The VERY same feeling I had when spath would cut me down or do something to attempt to destroy me emotionally, sexually. Silent treatments, manipulation, mind games, verbal abuse, sexual abuse. All of it. Exactly the same. I learned to take that behavior because I knew nothing else.
I still don’t. The boundaries that I’m currently setting for myself are those to which I’m just shooting in the dark. I”m doing it on my own, without aid, with the exception of my therapist, what I read here and very close friends who are healthy and understand what clear boundaries are.

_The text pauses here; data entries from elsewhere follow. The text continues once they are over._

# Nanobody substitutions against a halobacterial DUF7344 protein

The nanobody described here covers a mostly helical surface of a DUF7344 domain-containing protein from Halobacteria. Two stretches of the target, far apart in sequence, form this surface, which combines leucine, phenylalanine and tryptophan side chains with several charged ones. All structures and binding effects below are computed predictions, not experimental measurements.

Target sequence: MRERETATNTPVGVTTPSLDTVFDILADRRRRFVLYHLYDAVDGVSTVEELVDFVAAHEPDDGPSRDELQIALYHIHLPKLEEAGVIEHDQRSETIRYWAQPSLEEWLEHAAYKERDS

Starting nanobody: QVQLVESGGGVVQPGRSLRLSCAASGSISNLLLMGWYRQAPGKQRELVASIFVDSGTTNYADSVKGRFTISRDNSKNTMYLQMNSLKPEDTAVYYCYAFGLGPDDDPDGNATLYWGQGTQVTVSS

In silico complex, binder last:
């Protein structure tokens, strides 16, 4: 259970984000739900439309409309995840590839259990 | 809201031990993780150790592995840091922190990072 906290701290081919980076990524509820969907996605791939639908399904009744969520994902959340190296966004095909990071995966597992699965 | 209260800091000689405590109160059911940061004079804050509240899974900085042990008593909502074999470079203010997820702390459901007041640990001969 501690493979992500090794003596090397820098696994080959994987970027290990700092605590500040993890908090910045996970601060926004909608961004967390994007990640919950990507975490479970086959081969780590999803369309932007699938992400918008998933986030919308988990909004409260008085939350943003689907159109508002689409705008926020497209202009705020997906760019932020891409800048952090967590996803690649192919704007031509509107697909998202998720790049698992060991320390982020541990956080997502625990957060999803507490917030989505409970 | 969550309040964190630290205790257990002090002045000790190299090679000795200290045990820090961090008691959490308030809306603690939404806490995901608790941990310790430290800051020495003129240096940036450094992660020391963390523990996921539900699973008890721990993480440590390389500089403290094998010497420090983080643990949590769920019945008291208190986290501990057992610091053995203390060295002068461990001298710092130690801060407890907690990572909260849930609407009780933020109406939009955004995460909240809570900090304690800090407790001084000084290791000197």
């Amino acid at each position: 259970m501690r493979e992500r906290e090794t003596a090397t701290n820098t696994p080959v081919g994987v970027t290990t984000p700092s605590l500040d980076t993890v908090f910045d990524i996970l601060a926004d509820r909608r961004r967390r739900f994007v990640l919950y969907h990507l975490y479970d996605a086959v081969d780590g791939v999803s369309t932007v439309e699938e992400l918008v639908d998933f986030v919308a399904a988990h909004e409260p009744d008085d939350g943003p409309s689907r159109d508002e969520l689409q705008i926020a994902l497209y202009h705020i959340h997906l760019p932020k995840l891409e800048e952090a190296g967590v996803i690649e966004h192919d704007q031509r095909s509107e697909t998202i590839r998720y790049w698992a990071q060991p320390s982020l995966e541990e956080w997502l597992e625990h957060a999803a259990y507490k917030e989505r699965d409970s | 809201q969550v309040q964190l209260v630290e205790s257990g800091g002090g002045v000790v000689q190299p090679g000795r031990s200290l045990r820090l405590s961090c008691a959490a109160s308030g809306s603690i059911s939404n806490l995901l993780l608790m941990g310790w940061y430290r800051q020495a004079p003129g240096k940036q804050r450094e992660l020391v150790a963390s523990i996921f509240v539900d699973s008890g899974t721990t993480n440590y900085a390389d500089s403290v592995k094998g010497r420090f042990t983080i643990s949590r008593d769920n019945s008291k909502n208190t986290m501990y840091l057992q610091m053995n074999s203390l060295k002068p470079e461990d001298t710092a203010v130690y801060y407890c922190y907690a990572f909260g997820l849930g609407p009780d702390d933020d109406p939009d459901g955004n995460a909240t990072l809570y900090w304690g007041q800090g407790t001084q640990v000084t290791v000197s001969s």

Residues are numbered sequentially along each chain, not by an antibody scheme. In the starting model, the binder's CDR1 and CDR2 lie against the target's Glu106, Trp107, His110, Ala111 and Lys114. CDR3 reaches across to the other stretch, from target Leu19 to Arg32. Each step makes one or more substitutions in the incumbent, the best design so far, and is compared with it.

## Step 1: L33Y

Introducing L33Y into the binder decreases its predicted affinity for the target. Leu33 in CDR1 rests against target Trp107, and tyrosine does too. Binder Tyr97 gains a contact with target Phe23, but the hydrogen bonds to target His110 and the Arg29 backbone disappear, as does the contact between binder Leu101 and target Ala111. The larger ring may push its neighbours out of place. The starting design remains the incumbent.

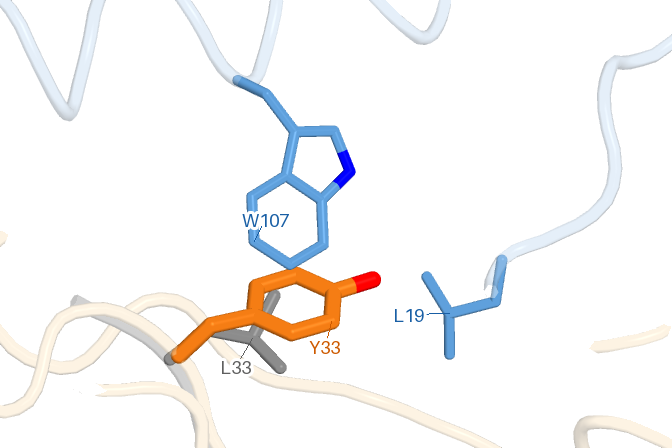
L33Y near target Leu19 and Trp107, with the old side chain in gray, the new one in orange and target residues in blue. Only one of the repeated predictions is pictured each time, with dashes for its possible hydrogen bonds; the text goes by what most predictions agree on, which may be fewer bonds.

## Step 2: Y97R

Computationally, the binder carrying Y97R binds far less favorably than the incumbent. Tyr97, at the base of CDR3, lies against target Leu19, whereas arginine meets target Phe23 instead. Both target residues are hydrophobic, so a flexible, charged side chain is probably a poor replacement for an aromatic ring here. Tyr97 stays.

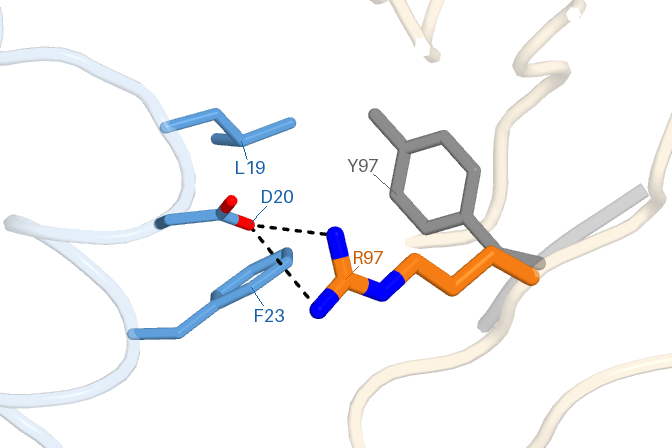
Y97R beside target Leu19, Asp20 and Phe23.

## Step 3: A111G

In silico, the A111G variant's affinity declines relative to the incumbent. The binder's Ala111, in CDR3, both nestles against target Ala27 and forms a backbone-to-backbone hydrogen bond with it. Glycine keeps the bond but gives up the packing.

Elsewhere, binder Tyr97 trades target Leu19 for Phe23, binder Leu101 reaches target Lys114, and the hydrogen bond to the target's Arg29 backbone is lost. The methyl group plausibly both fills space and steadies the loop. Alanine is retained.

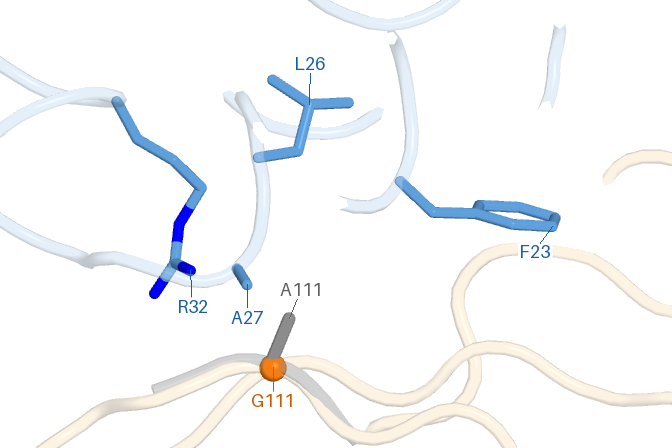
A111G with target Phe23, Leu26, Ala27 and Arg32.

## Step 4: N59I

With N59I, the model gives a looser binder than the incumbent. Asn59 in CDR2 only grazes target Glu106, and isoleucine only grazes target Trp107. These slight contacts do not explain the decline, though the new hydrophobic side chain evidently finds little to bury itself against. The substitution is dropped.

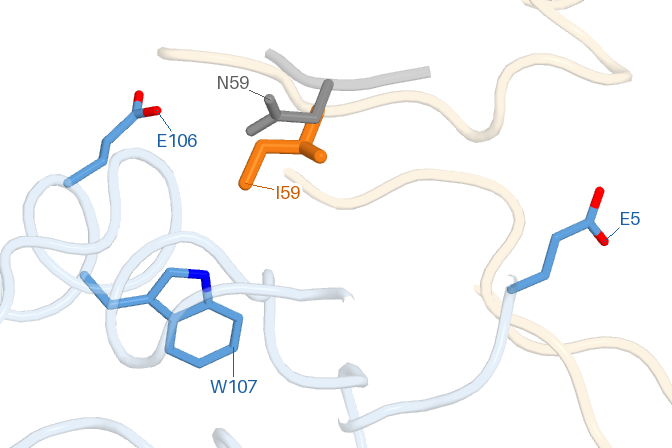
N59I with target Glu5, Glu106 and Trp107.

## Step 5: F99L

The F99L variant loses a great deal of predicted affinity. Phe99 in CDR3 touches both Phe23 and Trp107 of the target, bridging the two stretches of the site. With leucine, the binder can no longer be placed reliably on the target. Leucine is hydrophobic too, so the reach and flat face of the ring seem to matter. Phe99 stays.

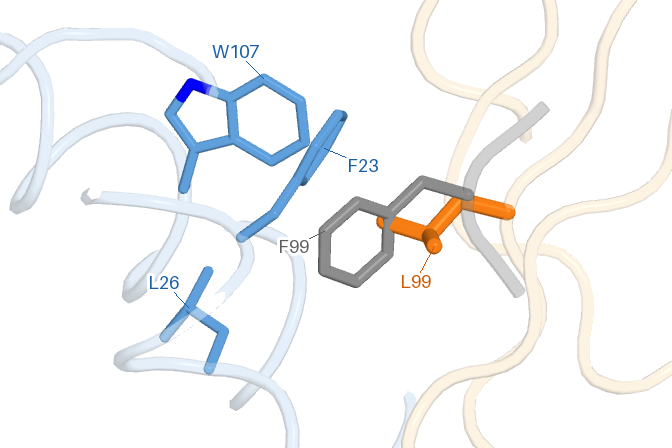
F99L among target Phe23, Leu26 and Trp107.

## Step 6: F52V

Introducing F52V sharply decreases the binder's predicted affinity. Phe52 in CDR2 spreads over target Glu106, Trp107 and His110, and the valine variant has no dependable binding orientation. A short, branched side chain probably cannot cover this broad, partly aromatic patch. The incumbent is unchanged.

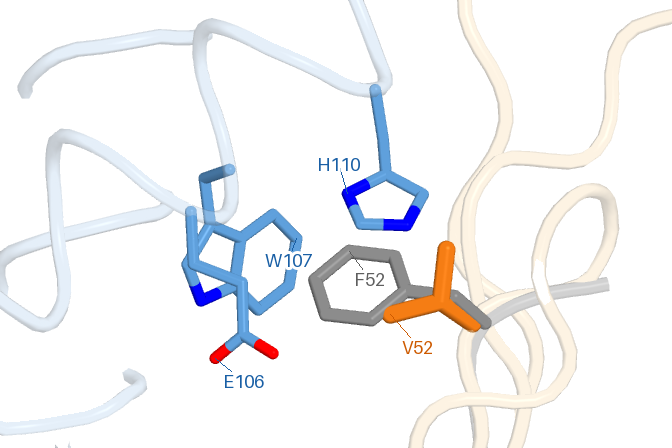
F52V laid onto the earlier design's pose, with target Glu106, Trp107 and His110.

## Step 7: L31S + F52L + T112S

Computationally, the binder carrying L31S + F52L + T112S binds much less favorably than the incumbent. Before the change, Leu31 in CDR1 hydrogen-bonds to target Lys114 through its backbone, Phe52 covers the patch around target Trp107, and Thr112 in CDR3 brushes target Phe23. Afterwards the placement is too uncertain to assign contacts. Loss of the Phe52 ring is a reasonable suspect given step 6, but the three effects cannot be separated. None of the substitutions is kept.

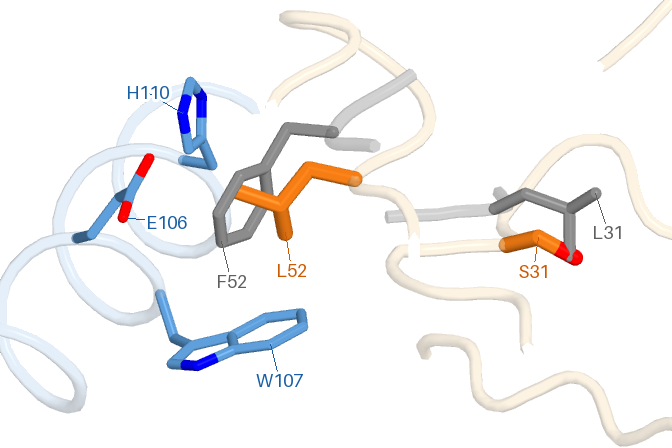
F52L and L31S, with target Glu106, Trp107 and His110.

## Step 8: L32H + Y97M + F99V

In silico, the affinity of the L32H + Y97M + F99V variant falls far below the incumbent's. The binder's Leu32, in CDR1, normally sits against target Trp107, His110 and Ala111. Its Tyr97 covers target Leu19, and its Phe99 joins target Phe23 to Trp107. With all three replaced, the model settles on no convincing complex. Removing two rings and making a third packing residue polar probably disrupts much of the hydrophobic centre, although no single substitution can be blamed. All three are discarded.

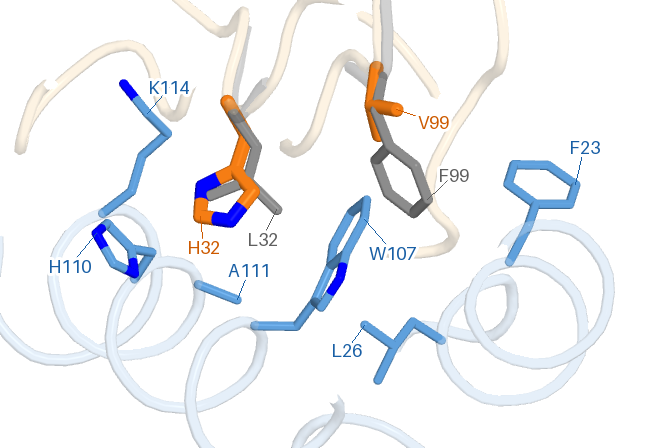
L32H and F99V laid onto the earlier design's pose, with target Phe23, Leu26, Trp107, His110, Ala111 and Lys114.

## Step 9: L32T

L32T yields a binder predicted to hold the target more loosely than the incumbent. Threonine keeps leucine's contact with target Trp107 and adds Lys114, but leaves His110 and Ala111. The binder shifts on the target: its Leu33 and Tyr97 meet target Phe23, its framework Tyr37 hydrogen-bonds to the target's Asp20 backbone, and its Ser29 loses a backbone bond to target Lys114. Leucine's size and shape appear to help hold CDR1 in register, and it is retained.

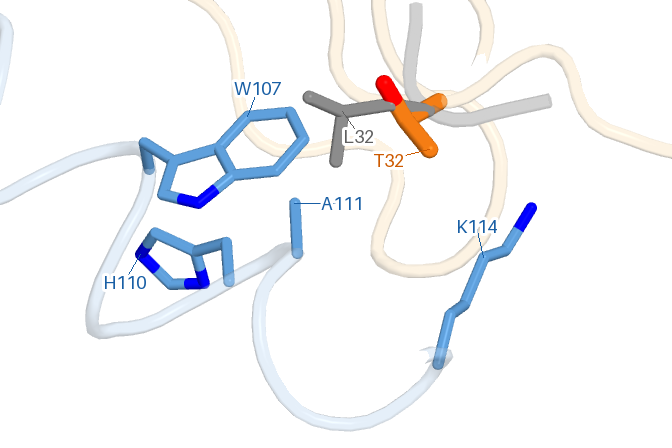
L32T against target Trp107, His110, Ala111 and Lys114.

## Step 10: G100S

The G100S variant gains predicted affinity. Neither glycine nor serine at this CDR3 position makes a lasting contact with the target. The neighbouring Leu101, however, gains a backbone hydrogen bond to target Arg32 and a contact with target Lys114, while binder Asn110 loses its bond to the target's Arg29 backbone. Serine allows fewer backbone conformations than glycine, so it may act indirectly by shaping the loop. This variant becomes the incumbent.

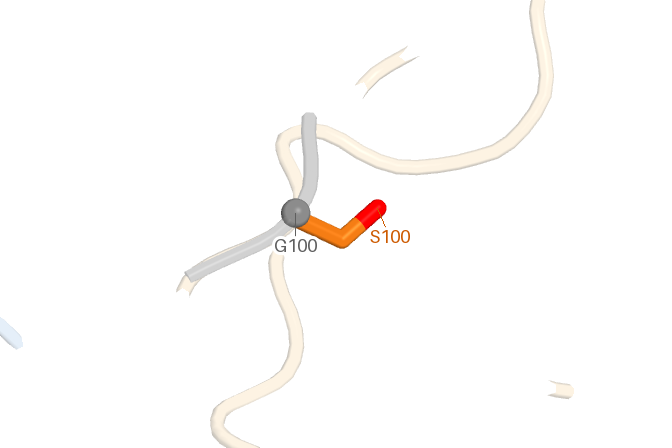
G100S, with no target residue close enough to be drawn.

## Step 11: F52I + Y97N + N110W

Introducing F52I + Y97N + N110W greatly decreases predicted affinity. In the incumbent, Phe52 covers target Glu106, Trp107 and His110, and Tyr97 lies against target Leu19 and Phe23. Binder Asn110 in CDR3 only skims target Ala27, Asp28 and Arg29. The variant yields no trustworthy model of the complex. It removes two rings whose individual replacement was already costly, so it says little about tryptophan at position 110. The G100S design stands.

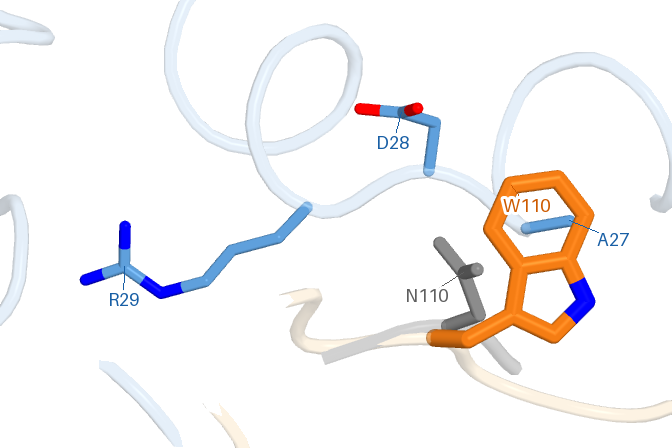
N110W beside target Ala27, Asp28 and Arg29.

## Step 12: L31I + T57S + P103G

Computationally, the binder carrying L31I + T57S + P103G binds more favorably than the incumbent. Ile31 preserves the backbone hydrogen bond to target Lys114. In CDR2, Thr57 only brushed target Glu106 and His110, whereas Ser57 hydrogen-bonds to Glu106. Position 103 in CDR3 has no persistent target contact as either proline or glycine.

The biggest boundary right now, is to stay NC. Today that feels almost impossible. I’m very depressed, although I did get to have a very long talk with my eldest daughter, and that was a good, fun, light conversation. It was a minute of joy during the day today. Now it just hurts again. I’m trying not to think about spath and his new gf. But it’s hard not too. A couple of times I wanted to email, call or text. But I haven’t. Sometimes, the pain of being without him is so overwhelming, but it doesn’t overwhelm me to action and perhaps that is a good sign in a small way right now. There is confusion about his actually being a spath and me being sick too.
That’s the hard part. Even though I know there are healthy people in this world, right now, I don’t FEEL that way. I see glimpses of it. But that’s all. Because unhealthy and parental programming is all I know.
It’s encouraging that you’ve walked this far verity. I hope I see that progress in my own life too. It just feels so painfully slow.
While he’s out having a great time tonight, sexing up new gf, I’m at home, by myself. In pain. Nice.